What you will do:
Determine how many lines below contain the word "MNEKERYQMLCLVEQSYKHWTEEQLPTPLLEKKDRLRWLDEQSPYGLLVQNTNAEPFFIYANKQAQNIFGYNLEEFLSIPSRKSAPPQKQKDRNLMLENVAMNGISTNYYGTRIDKQGKLFEIEKGIIWKLINESGALIGTAALIYISKV", then state only that figure.
::: Record set :::
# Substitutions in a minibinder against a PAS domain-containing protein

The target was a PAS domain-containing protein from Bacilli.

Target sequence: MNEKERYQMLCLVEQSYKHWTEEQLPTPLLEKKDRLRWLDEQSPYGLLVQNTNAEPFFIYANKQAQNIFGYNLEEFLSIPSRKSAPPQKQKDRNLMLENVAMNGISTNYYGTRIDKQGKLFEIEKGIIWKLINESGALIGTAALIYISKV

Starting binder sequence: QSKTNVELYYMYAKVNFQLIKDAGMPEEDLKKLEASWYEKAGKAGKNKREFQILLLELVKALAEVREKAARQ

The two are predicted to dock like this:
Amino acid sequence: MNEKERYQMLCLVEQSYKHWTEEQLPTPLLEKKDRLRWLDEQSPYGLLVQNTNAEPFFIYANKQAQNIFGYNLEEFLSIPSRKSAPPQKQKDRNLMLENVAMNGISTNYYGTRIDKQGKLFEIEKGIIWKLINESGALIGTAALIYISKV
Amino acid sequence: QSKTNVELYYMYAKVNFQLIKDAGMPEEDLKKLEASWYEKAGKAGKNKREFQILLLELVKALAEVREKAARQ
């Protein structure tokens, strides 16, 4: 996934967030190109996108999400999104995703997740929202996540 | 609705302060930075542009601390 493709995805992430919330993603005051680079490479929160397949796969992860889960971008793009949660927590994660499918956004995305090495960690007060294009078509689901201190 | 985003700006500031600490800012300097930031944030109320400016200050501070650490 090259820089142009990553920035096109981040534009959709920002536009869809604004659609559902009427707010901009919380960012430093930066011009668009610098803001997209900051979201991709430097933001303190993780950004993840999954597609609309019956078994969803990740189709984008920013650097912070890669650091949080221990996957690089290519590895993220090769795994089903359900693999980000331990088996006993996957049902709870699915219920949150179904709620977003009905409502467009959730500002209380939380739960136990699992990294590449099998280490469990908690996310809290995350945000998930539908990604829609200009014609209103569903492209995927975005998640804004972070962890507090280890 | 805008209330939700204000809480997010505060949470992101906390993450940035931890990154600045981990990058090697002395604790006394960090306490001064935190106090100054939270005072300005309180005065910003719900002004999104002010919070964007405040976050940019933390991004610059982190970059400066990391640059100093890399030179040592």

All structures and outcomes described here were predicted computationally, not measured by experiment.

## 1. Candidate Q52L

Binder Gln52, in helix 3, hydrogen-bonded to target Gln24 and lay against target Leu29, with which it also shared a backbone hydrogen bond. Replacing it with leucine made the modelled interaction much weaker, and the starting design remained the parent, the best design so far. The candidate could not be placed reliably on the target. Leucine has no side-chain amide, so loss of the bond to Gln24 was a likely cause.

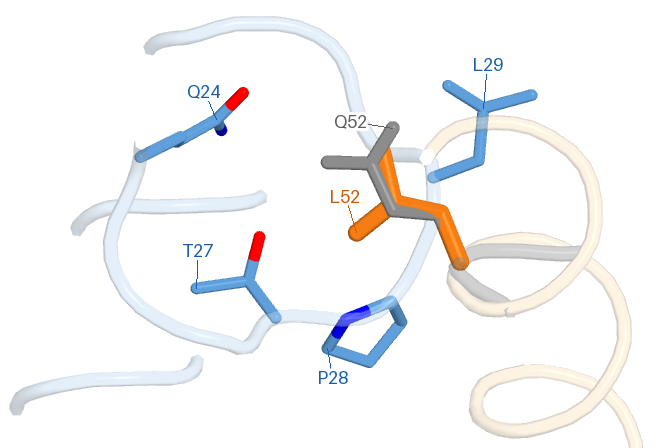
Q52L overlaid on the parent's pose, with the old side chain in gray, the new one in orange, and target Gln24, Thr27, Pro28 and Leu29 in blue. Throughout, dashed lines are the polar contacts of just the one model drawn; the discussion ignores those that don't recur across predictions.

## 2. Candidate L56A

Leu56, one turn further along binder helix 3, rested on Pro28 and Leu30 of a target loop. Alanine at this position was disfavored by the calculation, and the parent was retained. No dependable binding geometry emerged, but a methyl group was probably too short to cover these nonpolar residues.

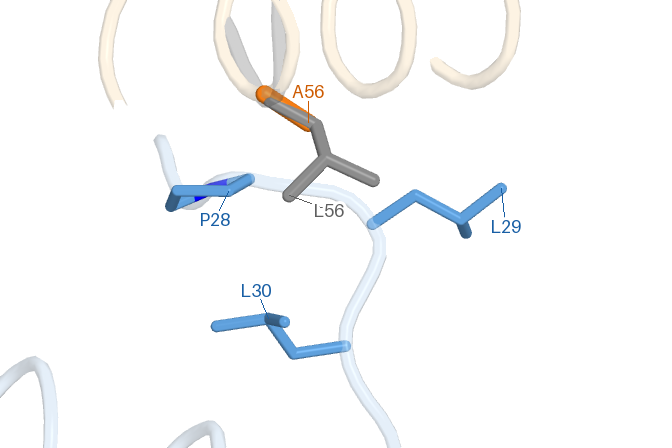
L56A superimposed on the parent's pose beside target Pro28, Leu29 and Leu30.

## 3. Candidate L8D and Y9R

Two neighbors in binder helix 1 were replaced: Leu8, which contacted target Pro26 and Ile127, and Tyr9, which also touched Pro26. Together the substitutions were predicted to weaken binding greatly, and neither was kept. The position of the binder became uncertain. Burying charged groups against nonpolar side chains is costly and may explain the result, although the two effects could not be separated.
:::
Problem solution:
2